Il est malin le Ruben Östlund. Alors que l’art contemporain est un thème objectivement clivant, il prend suffisamment de distance avec son sujet pour satisfaire chacun des deux camps, un tel exploit méritait bien une Palme d’or. The Square nous introduit auprès de la poignée de collectionneurs, conservateurs et journalistes suédois qui “fait“ la côte d’une camarilla d’artistes reconnus. Peu importe le support ou le sujet, que ce soit des alignements de pavés ou des tas de graviers, tout repose dans l’intention de l’installation, la suggestion, la provocation, la transgression et, au final, le buzz. Néanmoins, la coterie prendra garde à ne défendre que le politiquement correct et la tolérance, la veuve et l’orphelin, le SDF et le réfugié.
Les vieux réacs se réjouiront de voir la vacuité artistique reconnue. Le musée est vide et les invités ne se pressent que les soirs de vernissage. Les bobos apprécieront l’élégance de Christian (Claes Bang), son intelligence et sa capacité d’adaptation. Le conservateur dépense avec aisance les dizaines de millions de couronnes de ses mécènes. J’en oublie le pitch du film : Christian est la victime d’artistes de rue qui le détroussent de ses papiers et de son téléphone. S’il s’autorise une bouffée de colère, il montrera courage, compassion et générosité.

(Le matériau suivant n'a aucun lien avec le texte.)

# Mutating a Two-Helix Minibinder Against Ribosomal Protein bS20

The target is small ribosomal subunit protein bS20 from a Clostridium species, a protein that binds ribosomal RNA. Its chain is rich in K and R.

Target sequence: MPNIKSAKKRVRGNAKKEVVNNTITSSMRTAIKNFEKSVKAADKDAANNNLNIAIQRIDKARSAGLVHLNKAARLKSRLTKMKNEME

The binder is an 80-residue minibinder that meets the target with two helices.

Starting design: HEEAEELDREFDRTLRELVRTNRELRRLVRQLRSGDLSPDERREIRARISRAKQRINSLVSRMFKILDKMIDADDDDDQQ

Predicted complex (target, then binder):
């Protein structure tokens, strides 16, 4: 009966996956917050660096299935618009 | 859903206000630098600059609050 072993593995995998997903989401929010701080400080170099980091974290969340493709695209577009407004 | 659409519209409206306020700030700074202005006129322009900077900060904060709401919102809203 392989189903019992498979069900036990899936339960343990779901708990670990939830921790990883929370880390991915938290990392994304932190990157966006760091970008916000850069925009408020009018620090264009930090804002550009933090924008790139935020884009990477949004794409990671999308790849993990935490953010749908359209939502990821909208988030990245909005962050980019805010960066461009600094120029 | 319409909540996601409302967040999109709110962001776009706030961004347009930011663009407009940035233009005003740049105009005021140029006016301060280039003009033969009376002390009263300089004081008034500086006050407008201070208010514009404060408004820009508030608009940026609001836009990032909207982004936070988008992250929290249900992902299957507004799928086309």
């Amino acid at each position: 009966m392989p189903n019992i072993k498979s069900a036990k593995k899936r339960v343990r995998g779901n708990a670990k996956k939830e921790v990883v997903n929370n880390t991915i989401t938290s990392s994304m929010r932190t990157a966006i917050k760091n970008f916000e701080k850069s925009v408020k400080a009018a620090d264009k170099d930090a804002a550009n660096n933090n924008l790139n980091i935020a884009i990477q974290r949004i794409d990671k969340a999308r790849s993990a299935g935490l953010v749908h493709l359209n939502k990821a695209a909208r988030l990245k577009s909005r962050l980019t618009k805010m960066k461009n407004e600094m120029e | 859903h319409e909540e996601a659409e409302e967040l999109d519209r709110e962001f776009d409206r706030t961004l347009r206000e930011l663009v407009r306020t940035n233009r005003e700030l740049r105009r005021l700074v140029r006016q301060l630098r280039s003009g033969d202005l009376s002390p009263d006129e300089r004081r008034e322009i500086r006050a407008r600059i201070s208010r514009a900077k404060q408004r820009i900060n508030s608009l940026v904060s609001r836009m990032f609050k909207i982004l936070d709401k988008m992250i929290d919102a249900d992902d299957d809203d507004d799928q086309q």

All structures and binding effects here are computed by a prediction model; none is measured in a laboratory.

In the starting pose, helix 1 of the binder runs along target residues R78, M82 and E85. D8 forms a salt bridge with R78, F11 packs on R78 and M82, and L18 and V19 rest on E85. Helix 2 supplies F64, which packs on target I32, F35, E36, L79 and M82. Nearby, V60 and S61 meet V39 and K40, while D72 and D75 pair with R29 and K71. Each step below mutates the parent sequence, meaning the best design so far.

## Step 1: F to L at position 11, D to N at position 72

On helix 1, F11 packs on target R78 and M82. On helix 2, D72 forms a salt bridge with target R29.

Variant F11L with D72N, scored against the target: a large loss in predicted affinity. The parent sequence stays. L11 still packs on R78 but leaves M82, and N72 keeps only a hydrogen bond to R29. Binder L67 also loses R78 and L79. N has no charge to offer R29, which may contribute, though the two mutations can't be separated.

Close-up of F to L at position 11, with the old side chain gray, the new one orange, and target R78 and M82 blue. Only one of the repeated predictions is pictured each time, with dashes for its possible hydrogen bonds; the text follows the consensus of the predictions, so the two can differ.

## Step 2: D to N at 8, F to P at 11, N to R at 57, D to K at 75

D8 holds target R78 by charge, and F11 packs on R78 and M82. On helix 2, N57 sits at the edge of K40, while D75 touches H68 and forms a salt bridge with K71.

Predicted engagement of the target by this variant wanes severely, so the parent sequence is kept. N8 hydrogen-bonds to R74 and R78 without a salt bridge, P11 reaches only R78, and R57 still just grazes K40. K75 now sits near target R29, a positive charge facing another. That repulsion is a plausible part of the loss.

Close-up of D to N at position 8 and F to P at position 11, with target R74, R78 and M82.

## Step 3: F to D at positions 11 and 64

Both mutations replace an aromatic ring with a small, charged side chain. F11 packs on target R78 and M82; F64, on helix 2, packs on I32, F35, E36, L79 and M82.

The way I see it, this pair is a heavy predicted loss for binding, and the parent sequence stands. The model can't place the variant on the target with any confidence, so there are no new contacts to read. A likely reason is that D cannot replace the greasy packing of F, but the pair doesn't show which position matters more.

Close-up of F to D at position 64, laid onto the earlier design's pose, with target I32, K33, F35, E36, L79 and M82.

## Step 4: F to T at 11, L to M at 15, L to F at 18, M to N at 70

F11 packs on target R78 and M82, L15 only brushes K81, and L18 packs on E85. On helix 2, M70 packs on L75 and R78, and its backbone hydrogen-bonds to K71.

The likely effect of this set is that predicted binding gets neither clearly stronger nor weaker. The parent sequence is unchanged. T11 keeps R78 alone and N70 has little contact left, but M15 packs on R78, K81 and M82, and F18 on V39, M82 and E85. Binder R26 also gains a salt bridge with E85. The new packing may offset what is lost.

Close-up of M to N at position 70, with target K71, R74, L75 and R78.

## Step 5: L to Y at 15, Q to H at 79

Par une série de sketchs, plus ou moins liés entre eux, le scénario brode deux heures durant sur les conséquences du vol. La vie de Christian s’en trouve ébranlée. Une journaliste féministe, un gamin irascible, des communicants débridés, un artiste singe et un conseil d’administration veule se lieront contre lui. Il sauvera l’essentiel, son inaltérable bonne conscience.